Artificial Intelligence (AI) is increasingly integrated into the development and regulation of medicinal products, offering new opportunities in drug discovery, clinical trials, and manufacturing. AI-driven approaches, particularly machine learning and bioinformatics, facilitate target identification, optimize patient selection in clinical trials, and enhance process control in pharmaceutical manufacturing. In the context of biomedicine, AI plays a critical role in predicting drug-target interactions, modeling peptide-MHC binding for immunotherapy, and improving the precision of CRISPR-Cas9 genome editing.

Despite its potential, AI applications in medicinal products present challenges, including data quality, algorithm validation, and regulatory compliance. The necessity for robust performance metrics and risk assessment frameworks is paramount to ensure the reliability and safety of AI-driven methodologies.

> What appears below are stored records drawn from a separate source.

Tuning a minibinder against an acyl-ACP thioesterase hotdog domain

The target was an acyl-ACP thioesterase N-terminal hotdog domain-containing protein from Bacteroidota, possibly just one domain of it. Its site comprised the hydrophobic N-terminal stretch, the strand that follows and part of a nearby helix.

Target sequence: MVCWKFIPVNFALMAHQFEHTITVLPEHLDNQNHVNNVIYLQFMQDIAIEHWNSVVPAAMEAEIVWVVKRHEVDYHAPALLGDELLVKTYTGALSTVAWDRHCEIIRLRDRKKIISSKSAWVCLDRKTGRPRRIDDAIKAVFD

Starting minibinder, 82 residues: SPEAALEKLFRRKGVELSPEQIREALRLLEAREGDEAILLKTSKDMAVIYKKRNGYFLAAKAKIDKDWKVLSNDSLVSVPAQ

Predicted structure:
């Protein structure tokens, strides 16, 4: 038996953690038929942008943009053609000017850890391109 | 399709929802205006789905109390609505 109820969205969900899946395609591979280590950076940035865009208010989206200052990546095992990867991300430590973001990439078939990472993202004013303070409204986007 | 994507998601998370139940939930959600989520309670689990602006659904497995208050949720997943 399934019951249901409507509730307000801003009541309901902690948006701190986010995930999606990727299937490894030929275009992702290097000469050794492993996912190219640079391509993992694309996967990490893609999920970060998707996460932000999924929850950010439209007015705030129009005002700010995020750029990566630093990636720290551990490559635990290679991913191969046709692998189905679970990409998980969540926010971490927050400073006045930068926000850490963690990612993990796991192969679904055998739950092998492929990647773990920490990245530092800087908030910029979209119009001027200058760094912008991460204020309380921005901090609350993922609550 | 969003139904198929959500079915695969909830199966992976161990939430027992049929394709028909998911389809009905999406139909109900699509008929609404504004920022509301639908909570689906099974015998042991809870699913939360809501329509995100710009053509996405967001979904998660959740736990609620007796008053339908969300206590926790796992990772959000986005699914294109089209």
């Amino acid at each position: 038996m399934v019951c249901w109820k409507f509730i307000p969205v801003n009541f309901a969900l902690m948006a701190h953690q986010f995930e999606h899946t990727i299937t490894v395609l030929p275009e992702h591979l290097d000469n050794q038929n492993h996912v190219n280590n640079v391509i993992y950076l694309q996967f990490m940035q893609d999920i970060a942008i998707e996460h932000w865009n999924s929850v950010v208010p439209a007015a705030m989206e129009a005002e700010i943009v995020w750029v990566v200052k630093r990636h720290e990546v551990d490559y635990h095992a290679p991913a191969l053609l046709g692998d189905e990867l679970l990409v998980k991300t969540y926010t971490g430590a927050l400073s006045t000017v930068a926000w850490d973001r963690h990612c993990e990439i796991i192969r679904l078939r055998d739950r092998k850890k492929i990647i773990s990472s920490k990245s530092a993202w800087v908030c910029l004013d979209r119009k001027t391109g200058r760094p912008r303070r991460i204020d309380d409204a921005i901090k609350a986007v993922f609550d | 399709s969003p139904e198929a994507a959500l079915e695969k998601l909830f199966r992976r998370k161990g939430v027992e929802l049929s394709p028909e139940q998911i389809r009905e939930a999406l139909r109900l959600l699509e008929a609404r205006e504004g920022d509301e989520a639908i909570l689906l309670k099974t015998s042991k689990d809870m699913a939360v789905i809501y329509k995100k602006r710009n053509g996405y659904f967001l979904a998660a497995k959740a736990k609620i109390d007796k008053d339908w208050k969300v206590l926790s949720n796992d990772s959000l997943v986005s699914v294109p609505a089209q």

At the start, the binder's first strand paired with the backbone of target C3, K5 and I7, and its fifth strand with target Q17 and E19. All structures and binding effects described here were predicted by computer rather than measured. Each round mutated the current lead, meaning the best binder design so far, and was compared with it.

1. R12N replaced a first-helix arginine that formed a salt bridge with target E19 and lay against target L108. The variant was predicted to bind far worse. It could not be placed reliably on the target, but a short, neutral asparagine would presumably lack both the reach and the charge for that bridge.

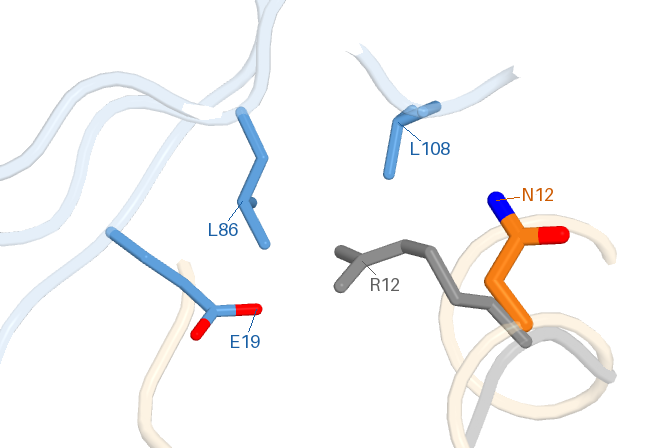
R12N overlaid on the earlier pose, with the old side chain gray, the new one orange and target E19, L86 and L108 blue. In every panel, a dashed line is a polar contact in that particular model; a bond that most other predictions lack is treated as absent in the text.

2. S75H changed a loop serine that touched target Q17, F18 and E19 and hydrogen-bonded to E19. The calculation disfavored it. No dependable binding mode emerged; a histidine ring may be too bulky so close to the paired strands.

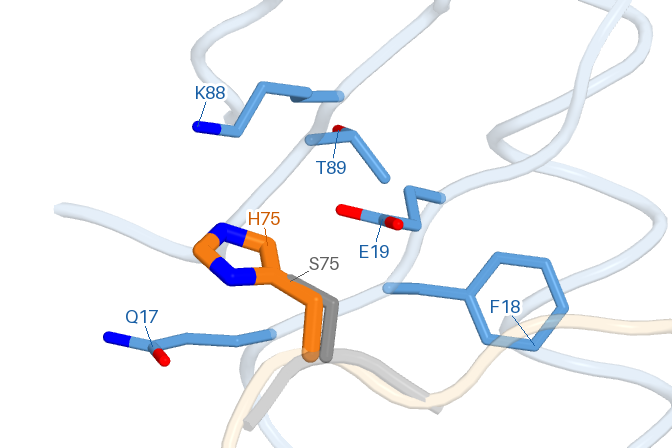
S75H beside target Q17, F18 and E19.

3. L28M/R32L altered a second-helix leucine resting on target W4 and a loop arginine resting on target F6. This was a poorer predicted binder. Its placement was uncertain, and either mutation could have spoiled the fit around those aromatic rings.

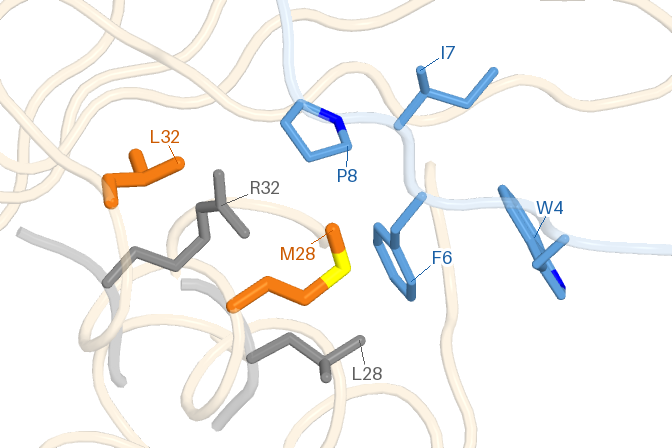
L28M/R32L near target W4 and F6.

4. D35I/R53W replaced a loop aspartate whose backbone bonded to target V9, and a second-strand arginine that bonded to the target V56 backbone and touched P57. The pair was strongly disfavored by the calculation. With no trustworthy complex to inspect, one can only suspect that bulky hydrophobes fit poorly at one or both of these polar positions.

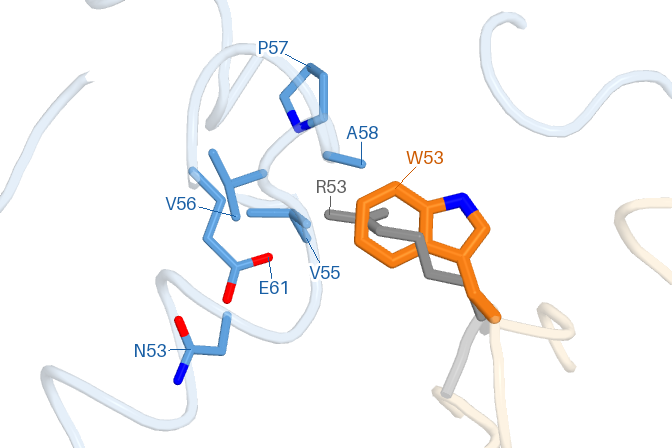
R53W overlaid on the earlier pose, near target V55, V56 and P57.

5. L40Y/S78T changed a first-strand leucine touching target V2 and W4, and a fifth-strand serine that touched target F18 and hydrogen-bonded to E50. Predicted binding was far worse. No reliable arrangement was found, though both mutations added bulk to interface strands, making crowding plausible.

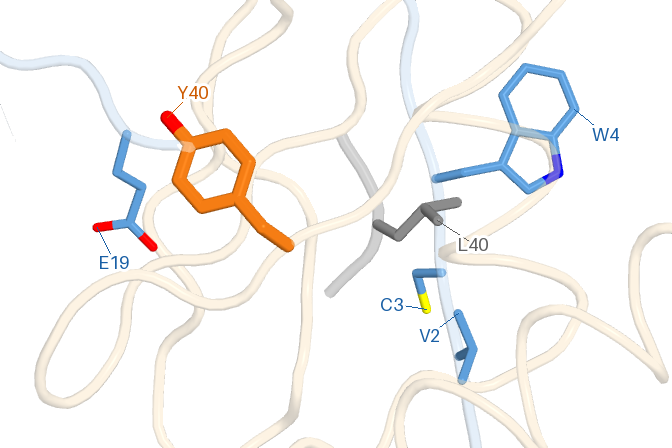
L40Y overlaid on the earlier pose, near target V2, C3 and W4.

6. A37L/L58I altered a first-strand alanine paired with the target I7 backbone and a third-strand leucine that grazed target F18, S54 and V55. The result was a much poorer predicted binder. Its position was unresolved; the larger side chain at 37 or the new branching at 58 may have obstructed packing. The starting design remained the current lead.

Who is this event intended for?: Statisticians, Data Scientists, Researchers, Physicians, etc. interested in quantitative decision making.

What is the benefit of attending?: Information on AI driven approaches in different applications in research and pharmaceutical development.

Brief event overview: Initially a brief introduction to AI will be given, followed by a presentation of various applications in medicinal product lifecycle. Several aspects will be discussed incl. performance, theoretical and practical conditions and also regulatory guidelines.